Before I went to culinary school, I had never roasted a pepper in my life. The first time one of my recipes called for roasted peppers, I decided to give it my best shot and went and placed my peppers over the big classroom grill. A more experienced classmate quickly pulled me aside, showing me the proper way to roast peppers – over a flame on the stovetop! I had never seen it done before, and was pretty intimidated the first time.
Now a confident culinary graduate, I realize there are many many more people out there just like the “old” me – eager to learn, but embarrassed to admit they don’t know some basic techniques. First off, you should never be embarrassed to ask anything on this blog, because I started out as the most clueless cook imaginable! We all start somewhere, right? So let’s get on with it. Now you can never say that no one taught you how to properly roast your peppers, and you can stop buying that oily jarred stuff.
How To Roast A Pepper
The ONLY thing you need for roasted peppers are: PEPPERS! Okay that’s not entirely true. You also need tongs, a bowl, and plastic wrap, but hopefully you already have those things.
I should add that this is typically done with sweet peppers, like bell – not spicy peppers. Heating spicy peppers intensifies the spiciness of them, so roasting them would likely make your mouth catch on fire!

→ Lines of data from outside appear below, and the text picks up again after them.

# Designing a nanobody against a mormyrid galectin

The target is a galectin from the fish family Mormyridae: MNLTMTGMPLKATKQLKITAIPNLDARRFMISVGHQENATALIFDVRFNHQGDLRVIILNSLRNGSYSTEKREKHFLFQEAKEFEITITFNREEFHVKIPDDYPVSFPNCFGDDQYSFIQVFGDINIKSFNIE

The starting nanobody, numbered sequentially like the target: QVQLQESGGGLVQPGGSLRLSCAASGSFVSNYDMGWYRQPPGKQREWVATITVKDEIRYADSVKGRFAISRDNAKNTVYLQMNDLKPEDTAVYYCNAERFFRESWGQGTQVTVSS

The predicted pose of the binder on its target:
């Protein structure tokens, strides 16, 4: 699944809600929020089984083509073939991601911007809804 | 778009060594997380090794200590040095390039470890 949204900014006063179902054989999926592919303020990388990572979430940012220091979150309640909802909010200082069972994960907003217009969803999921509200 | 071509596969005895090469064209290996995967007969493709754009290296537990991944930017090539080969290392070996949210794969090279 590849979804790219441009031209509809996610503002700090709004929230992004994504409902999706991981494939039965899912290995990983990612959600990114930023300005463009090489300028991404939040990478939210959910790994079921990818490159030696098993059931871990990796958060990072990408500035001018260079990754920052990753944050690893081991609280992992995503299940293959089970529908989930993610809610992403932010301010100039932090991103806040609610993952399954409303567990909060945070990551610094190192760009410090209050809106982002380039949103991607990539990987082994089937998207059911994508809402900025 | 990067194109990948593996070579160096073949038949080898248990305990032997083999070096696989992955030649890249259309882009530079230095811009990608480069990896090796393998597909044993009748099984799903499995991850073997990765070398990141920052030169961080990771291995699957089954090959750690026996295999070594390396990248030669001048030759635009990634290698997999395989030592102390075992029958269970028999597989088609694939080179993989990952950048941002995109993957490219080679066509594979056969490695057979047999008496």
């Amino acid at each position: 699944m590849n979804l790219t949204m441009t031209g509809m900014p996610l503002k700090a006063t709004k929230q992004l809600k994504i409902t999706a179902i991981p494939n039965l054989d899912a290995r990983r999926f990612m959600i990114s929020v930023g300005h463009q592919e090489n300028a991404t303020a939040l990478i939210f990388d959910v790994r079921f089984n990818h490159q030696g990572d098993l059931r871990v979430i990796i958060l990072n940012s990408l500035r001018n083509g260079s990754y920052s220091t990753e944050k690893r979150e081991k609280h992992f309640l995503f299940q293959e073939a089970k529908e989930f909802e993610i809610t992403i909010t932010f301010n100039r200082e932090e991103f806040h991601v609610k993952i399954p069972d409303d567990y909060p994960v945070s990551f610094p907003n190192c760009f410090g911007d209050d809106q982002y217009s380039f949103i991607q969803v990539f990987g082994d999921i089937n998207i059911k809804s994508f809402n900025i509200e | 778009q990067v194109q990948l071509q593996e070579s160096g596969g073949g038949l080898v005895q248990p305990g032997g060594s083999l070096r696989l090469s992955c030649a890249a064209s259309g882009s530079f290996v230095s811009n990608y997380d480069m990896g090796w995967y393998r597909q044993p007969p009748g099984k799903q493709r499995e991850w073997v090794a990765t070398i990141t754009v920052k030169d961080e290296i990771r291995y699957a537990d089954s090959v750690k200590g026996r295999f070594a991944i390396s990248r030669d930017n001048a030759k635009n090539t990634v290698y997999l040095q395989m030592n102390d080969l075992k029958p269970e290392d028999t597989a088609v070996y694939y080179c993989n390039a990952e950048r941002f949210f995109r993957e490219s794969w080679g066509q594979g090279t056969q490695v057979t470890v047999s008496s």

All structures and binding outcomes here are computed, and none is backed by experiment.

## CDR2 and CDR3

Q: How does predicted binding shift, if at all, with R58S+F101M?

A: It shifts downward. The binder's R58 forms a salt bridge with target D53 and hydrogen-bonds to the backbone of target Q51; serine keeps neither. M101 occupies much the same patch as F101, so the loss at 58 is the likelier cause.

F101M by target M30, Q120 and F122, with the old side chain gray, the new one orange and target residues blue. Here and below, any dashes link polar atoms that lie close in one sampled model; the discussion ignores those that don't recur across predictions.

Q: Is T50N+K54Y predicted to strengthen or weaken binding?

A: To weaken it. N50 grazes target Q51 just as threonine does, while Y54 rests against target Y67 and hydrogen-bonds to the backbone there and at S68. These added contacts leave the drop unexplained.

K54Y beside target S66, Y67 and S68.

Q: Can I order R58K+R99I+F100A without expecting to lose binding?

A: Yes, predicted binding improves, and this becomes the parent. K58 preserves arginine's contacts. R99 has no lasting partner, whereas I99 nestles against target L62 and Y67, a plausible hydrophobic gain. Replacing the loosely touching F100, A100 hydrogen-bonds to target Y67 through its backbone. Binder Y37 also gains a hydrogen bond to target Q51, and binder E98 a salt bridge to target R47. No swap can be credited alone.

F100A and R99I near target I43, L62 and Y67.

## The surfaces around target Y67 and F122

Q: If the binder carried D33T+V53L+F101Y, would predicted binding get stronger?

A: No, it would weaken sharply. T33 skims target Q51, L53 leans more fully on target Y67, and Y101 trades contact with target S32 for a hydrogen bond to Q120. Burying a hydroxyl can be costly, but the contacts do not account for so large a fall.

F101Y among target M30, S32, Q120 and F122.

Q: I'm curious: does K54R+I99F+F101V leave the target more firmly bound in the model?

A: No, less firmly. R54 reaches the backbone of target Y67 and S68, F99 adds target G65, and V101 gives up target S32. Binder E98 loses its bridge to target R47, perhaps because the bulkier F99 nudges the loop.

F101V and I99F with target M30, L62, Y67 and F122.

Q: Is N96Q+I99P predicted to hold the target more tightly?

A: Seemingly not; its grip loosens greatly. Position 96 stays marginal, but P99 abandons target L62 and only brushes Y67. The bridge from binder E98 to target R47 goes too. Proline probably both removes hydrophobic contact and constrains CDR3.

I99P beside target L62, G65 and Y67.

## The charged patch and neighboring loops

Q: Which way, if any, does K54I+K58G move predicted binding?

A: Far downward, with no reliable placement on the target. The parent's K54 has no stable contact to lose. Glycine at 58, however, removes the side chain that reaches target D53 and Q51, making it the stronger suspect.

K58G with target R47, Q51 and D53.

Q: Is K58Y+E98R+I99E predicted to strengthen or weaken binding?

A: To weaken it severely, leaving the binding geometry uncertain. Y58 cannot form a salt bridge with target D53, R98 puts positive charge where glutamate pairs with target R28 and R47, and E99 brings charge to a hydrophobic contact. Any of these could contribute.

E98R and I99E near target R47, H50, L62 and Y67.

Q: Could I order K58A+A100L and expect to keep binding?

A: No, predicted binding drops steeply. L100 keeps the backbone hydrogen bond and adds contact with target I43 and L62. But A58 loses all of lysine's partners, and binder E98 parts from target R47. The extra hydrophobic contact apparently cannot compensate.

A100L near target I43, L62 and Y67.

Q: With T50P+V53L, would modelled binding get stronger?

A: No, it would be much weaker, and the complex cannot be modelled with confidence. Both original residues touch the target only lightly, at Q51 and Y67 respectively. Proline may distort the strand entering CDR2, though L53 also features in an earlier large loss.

The first step is getting your burners going. Turn them on and crank them up to medium high heat! Depending on how many peppers you are roasting, you can use one or two burners. I’d say you can figure on roasting 2 peppers per burner.

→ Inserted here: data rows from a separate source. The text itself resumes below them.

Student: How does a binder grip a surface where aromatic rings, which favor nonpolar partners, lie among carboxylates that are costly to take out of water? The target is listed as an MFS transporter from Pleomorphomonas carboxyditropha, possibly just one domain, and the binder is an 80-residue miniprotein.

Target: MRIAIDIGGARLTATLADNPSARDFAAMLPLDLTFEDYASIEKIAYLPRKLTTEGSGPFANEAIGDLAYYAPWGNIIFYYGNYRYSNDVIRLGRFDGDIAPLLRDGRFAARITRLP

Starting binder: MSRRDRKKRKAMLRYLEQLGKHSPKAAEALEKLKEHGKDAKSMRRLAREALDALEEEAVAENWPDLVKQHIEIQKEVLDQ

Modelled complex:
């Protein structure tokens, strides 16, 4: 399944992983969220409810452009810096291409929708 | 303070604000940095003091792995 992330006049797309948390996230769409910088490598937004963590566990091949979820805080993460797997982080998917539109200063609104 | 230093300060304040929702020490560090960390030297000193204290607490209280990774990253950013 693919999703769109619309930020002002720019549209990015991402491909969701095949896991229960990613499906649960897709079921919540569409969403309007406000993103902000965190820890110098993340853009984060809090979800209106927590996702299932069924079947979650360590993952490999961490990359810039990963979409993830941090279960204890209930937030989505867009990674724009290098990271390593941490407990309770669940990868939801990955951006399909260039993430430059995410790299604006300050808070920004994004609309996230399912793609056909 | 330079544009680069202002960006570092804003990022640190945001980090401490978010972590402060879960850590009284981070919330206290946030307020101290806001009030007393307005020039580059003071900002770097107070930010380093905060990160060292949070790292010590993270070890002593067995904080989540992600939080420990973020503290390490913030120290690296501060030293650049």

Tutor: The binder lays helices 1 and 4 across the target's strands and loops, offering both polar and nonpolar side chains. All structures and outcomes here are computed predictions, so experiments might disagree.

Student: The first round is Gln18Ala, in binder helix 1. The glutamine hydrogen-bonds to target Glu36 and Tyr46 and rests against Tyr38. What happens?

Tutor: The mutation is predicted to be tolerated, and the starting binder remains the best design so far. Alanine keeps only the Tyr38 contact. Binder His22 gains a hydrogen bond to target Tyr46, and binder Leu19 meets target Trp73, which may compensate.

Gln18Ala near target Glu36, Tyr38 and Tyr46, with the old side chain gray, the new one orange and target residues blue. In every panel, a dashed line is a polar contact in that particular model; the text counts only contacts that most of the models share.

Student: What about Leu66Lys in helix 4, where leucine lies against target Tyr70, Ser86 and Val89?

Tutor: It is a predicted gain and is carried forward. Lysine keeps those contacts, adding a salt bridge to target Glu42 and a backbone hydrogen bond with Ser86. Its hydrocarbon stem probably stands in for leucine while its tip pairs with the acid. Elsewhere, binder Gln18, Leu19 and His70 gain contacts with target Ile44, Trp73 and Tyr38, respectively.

(If you don’t have a gas stove, this can also be done in the broiler. Put the peppers on a sheet tray and place under the broiler, rotating every few minutes as the tops blacken! Follow the rest of the instructions once your peppers are black all over.)

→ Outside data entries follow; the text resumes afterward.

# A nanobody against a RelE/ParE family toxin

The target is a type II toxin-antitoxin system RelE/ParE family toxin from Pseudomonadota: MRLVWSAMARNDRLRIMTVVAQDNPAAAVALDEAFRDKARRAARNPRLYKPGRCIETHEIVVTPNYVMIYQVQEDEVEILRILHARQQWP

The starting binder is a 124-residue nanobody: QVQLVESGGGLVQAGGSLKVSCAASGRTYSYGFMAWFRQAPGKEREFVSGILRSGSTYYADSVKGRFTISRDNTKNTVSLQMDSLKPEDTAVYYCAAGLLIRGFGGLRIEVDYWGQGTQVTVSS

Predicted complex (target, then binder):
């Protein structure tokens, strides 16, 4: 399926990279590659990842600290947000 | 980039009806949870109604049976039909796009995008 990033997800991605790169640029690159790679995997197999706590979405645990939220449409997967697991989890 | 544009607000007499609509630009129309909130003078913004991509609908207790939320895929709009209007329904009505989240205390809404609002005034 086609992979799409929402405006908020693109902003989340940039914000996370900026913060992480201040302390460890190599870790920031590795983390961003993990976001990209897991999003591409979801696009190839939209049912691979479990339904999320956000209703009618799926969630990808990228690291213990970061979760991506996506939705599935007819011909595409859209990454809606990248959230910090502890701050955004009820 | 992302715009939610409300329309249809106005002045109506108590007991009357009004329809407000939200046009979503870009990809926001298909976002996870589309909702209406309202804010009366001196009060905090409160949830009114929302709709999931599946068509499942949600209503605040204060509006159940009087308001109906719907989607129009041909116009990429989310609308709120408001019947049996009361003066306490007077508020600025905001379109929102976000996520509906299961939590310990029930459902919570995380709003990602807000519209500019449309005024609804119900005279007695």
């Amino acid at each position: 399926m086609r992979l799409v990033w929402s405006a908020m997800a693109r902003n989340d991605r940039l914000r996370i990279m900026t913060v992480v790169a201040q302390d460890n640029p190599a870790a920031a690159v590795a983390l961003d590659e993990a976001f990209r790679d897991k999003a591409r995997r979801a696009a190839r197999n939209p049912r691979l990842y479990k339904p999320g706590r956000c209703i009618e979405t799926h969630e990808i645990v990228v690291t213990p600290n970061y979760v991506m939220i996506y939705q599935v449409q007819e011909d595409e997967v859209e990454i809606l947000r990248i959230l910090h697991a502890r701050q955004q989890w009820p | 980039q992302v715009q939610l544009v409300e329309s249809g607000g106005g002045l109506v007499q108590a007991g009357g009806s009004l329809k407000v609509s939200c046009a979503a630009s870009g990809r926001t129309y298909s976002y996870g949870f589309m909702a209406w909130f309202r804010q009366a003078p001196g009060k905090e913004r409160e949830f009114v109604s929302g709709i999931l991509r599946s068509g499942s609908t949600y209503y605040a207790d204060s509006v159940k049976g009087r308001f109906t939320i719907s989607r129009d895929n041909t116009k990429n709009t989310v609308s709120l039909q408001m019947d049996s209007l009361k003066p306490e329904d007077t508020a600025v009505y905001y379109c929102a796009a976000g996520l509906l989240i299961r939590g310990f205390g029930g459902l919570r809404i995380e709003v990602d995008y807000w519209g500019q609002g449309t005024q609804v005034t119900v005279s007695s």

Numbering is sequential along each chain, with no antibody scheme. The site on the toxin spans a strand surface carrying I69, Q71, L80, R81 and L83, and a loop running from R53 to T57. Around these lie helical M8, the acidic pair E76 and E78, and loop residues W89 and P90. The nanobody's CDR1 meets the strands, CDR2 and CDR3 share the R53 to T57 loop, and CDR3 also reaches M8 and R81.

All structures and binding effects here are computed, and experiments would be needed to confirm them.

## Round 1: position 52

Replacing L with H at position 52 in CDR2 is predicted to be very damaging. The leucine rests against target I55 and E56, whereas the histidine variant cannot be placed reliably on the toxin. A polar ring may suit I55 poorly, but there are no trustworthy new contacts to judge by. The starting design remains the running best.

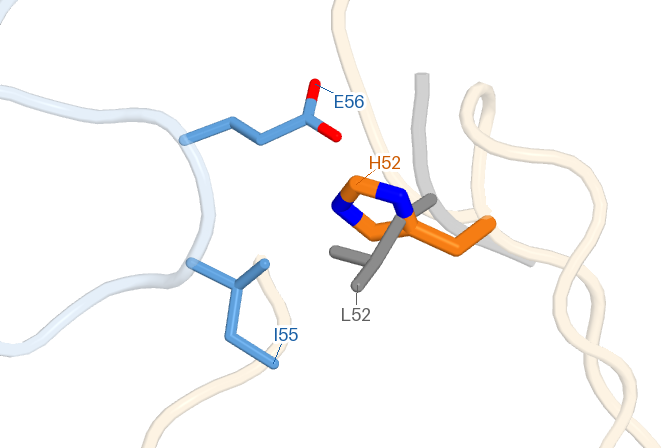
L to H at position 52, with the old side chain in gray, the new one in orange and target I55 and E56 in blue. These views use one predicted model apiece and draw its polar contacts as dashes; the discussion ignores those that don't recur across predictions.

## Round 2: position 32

The key thing to remember when roasting is that you are working with a HOT open flame. Safety is a MUST! Use a long pair of tongs to place your peppers on the burner, balancing them on the metal prongs over the flame. Don’t worry, you want the flame to be hitting the peppers! My peppers were small, so I roasted 3 on one burner…
(I did multiple rounds of peppers, so don’t be alarmed that the quantity and color of peppers is changing!) When you start to see the bottoms of the peppers blacken and bubble…
Carefully use your tongs to turn them and rotate them around the flame – you want the entire pepper to be blackened by the end!
It’s kind of like a vegetable version of roasting marshmallows! You may get a few sparks and see some embers on the pepper, but I assure you the pepper will NOT catch fire unless you leave it on there for an extremely long amount of time. Don’t fear the flame.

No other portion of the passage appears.